A request drops in Slack: "Hey can you do this ASAP?" Three thumbs up. Two follow ups. One passive-aggressive emoji. Zero clarity.
By tomorrow, everyone is busy, nobody is aligned, and the request somehow becomes your fault. That is not a workload problem. That is an intake problem.
This issue is your front door. A simple intake form that turns "ASAP vibes" into "clear inputs, clean execution."
The rule
If the request is fuzzy, the work gets expensive. Rework is not bad luck. Rework is what happens when the request shows up half-dressed.
The 10-minute intake form playbook
Step 1: One door. One.
Pick one place where requests enter. Not five.
- Google Form, Notion, Jira, Asana, Monday. Choose one and make it the official front door.
- Because if people can DM you, they will. And then you are running a help desk powered by vibes.
Step 2: The "7 fields only" rule
Not a survey. A filter.
- What do you need? (one sentence)
- Why does it matter? (impact)
- When do you need it by? (date + why)
- Priority (P1 / P2 / P3)
- Owner on your side (name + team)
- Success looks like (define "done")
- Links / attachments (optional)
If it needs more than this, it probably needs a quick scoping chat anyway.
Step 3: Add one gating check
This is the magic line that saves your week.
A request is ready when fields 1 to 6 are completed, and an owner is named. If it is missing anything, it is not rejected. It is simply: Not Ready. Not Ready is calm. Not Ready is professional. Not Ready prevents chaos.

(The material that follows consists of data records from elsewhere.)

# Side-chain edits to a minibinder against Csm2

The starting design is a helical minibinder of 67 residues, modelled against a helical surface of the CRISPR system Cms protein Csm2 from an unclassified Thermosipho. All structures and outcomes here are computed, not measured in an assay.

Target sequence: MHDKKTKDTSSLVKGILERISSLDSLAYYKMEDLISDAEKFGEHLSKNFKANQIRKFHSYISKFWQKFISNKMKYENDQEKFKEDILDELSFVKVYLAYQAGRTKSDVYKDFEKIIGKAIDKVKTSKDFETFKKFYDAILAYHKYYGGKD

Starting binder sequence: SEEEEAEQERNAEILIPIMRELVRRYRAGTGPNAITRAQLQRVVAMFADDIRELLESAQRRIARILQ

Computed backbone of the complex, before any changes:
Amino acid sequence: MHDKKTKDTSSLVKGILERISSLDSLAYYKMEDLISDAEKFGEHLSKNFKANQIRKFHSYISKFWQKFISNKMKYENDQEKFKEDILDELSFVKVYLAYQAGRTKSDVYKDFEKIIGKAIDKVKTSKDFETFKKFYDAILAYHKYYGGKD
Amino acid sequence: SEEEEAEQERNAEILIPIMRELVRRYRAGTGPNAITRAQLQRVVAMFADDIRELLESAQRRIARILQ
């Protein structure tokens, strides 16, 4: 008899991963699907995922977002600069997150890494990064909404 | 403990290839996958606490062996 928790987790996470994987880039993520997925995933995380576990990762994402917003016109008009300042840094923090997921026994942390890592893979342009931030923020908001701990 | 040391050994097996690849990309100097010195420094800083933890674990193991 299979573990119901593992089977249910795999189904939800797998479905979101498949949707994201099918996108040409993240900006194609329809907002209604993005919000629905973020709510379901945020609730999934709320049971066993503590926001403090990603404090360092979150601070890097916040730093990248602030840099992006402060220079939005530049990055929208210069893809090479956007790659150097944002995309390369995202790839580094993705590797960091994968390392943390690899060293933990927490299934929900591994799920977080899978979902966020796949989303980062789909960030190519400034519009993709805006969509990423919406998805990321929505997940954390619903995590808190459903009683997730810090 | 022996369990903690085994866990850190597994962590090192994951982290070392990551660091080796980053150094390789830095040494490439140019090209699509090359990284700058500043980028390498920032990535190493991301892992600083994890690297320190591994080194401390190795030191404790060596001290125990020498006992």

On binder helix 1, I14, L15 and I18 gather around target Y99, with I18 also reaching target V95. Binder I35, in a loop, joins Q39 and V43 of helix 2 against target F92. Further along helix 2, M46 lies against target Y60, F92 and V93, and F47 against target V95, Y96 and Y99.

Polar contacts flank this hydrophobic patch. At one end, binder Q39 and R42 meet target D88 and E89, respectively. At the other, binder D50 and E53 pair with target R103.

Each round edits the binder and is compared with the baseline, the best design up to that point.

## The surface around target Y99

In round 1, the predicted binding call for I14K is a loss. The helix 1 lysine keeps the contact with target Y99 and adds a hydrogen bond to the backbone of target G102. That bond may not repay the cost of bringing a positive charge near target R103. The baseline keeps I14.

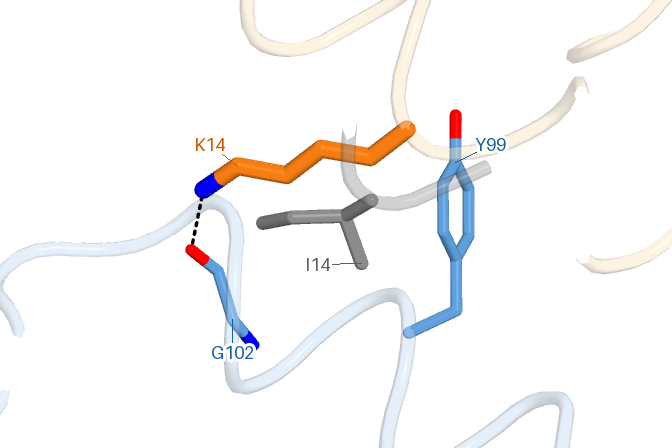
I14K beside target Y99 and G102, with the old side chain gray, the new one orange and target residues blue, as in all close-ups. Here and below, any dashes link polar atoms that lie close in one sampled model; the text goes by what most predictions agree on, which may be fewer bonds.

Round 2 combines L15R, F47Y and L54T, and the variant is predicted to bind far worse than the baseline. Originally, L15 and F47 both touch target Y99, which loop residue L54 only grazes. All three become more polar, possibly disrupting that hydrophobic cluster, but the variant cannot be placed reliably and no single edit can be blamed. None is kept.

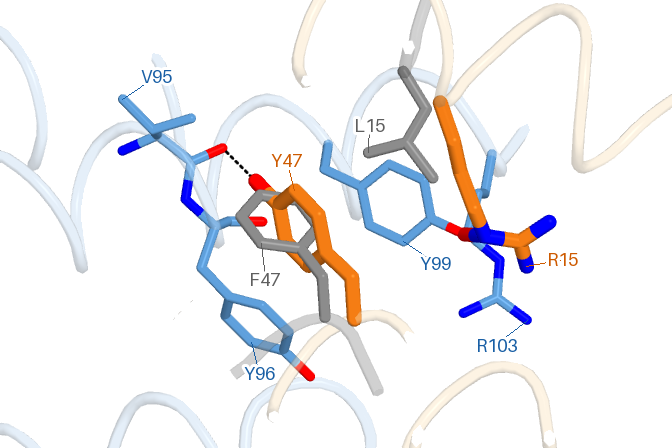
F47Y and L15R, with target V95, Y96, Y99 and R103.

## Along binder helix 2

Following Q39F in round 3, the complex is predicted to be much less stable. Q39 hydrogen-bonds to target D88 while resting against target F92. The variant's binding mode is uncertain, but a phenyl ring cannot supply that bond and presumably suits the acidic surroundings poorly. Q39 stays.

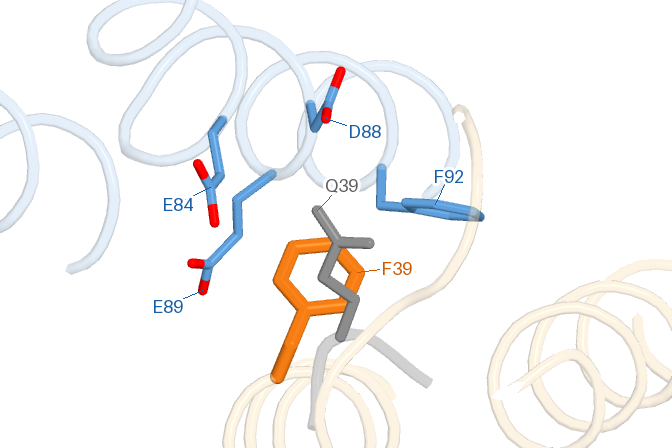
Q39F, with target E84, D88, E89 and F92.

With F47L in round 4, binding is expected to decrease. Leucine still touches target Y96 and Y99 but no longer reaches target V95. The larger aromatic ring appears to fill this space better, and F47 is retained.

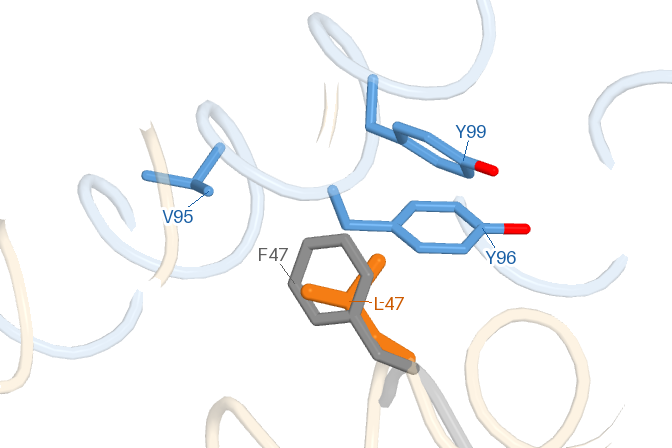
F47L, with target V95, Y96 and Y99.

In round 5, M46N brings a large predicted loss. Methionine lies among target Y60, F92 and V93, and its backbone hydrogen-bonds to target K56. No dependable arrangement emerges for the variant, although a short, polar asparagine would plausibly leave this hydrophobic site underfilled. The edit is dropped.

Step 4: Add one SLA promise
People use the form when it feels safe and fast.
- P1: response within 4 business hours.
- P2: response within 1 business day.
- P3: response within 3 business days.
Response means: accept, decline, or request missing info. Not "finish the work overnight while eating stress for dinner."

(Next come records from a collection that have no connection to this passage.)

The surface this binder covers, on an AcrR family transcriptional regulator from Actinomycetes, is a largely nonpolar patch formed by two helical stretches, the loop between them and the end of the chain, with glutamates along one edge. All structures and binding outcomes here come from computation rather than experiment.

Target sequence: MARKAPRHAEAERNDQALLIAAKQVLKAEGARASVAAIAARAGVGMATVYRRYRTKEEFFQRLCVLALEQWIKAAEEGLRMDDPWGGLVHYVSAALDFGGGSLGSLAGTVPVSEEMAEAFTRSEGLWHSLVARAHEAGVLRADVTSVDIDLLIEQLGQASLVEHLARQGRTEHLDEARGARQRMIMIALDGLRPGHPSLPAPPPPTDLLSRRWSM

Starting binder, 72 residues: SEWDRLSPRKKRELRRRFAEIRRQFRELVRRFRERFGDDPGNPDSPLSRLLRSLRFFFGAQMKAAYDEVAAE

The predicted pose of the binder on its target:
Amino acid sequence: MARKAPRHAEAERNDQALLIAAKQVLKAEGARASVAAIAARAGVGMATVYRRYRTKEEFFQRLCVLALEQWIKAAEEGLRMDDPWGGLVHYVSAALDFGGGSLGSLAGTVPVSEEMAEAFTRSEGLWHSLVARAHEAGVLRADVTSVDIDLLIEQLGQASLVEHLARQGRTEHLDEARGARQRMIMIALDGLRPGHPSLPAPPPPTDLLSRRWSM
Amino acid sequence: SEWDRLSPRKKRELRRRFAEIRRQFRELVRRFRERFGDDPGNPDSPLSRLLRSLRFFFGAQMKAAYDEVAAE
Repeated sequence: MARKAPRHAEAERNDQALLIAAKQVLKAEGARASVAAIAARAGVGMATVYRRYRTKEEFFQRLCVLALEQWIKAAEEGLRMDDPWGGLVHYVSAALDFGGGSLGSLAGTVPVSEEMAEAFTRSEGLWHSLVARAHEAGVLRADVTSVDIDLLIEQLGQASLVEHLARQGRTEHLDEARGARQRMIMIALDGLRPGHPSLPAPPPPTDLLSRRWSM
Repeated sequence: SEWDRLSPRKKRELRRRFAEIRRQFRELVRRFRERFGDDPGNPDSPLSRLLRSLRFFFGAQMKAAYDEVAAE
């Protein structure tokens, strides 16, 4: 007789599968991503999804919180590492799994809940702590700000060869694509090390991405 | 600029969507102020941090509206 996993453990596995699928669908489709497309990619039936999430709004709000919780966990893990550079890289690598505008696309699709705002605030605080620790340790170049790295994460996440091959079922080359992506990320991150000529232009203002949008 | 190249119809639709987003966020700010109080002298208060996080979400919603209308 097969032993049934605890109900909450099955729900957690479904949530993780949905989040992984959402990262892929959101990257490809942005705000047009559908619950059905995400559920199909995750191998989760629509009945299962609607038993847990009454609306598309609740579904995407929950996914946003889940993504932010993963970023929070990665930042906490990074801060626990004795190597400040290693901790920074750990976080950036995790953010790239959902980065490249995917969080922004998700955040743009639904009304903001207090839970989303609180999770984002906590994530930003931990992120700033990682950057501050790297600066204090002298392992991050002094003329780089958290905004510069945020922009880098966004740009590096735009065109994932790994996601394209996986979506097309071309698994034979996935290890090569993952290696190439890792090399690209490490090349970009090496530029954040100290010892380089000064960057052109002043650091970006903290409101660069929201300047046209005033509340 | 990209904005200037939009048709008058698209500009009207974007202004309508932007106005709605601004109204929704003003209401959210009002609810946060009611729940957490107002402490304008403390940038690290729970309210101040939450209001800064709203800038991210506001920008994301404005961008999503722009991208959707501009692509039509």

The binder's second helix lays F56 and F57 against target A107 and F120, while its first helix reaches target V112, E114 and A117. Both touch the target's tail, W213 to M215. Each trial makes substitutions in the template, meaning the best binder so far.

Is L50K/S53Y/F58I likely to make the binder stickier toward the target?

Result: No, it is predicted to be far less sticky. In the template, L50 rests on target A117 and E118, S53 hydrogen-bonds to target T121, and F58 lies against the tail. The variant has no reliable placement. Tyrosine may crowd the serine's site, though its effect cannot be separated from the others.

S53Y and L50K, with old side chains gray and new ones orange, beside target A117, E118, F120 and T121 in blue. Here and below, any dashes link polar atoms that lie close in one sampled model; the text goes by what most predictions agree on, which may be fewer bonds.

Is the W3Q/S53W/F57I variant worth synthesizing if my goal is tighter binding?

Step 5: Connect it to ownership
Every accepted request gets a DRI immediately. Rule: no DRI, no movement. Otherwise you get the classic mystery novel: "And then the request disappeared."

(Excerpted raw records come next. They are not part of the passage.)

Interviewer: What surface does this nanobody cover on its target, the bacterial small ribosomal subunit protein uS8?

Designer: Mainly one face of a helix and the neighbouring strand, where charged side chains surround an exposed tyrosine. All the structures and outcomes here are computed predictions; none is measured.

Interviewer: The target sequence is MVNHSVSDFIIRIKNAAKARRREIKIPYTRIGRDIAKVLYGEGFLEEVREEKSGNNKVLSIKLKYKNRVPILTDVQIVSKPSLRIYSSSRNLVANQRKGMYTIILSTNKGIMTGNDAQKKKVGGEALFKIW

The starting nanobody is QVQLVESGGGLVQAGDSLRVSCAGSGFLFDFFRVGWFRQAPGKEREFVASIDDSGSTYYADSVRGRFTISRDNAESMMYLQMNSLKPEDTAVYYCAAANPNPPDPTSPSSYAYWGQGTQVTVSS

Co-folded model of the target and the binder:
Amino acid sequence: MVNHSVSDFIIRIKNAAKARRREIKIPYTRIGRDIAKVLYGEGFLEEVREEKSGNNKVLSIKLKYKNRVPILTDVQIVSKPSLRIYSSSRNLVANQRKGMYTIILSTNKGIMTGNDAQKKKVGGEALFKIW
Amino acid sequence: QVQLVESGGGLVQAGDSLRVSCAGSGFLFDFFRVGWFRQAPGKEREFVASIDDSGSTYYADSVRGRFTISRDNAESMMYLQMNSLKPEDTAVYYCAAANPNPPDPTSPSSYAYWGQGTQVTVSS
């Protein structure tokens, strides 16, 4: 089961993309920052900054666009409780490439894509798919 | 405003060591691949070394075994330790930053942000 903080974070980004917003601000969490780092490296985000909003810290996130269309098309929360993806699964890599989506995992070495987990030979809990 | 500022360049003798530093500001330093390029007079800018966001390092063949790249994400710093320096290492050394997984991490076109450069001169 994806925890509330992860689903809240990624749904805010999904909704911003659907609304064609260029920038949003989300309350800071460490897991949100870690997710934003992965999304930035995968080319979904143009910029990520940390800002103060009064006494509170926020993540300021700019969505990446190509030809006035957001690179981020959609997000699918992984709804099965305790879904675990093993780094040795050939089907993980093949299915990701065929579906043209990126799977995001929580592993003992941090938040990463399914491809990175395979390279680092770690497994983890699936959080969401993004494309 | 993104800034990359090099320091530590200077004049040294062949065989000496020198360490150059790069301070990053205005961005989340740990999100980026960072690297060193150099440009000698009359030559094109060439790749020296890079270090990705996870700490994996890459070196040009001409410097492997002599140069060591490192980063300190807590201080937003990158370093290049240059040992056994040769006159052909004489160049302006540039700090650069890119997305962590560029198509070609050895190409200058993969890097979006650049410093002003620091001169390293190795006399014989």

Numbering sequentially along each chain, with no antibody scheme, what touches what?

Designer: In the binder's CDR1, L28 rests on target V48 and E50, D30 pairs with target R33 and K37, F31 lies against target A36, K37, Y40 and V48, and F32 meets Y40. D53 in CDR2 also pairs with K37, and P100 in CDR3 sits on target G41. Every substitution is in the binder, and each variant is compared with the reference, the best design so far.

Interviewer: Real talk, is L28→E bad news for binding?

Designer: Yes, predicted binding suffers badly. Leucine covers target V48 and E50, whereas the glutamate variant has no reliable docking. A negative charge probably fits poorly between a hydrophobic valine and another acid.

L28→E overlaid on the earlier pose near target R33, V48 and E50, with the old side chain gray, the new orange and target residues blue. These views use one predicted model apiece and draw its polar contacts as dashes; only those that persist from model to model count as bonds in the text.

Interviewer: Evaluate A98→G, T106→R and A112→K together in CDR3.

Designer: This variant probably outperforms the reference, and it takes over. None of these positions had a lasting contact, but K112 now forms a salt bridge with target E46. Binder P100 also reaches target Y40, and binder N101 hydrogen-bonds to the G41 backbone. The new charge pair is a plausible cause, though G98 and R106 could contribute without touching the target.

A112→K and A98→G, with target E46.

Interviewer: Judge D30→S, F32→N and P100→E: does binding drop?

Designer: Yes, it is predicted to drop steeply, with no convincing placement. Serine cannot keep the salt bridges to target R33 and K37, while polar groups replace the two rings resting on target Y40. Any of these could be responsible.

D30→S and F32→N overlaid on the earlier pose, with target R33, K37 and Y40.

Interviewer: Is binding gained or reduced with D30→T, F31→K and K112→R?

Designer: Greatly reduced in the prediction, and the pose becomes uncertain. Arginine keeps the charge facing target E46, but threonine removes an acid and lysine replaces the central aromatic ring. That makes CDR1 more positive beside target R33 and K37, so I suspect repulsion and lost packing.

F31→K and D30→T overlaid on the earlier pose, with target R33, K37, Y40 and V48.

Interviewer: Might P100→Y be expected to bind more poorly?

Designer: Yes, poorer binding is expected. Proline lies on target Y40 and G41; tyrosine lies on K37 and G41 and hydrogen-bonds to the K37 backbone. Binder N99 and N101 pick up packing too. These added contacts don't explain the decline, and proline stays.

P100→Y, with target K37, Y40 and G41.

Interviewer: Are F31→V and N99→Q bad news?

Copy and paste: the intake form
Use this as-is.
Request Intake Form
- What do you need? Short description.
- Why does it matter? Impact (cost, customer, safety, compliance, revenue, time).
- Due date and why. Due date and reason for the deadline.
- Priority: P1 urgent, P2 important, P3 normal.
- Request owner (your side): name + team.
- Success looks like: define "done" in one sentence.
- Links / attachments (optional): docs, screenshots, examples.
Definition of Ready: fields 1 to 6 completed and an owner assigned.
The hidden win: fewer meetings
This form quietly deletes the worst meeting on your calendar: the "So what are we actually doing here?" meeting. Because the request shows up pre-shaped. Like meal prep, but for operations.
Quick example: what good looks like
- What do you need? Add a shipping delay alert to the customer email.
- Why does it matter? Fewer tickets and fewer chargebacks.
- Due date and why: Friday, aligned to promo launch.
- Priority: P2.
- Owner on your side: Maria, CX Lead.
- Success looks like: email triggers at 48+ hours delay and includes updated ETA.
- Links: current template + ticket examples.
Now your team can execute without playing 20 questions.
Fix the front door
If your team is solid but everything still feels messy, your intake is the leak. Fix the front door and the whole system calms down.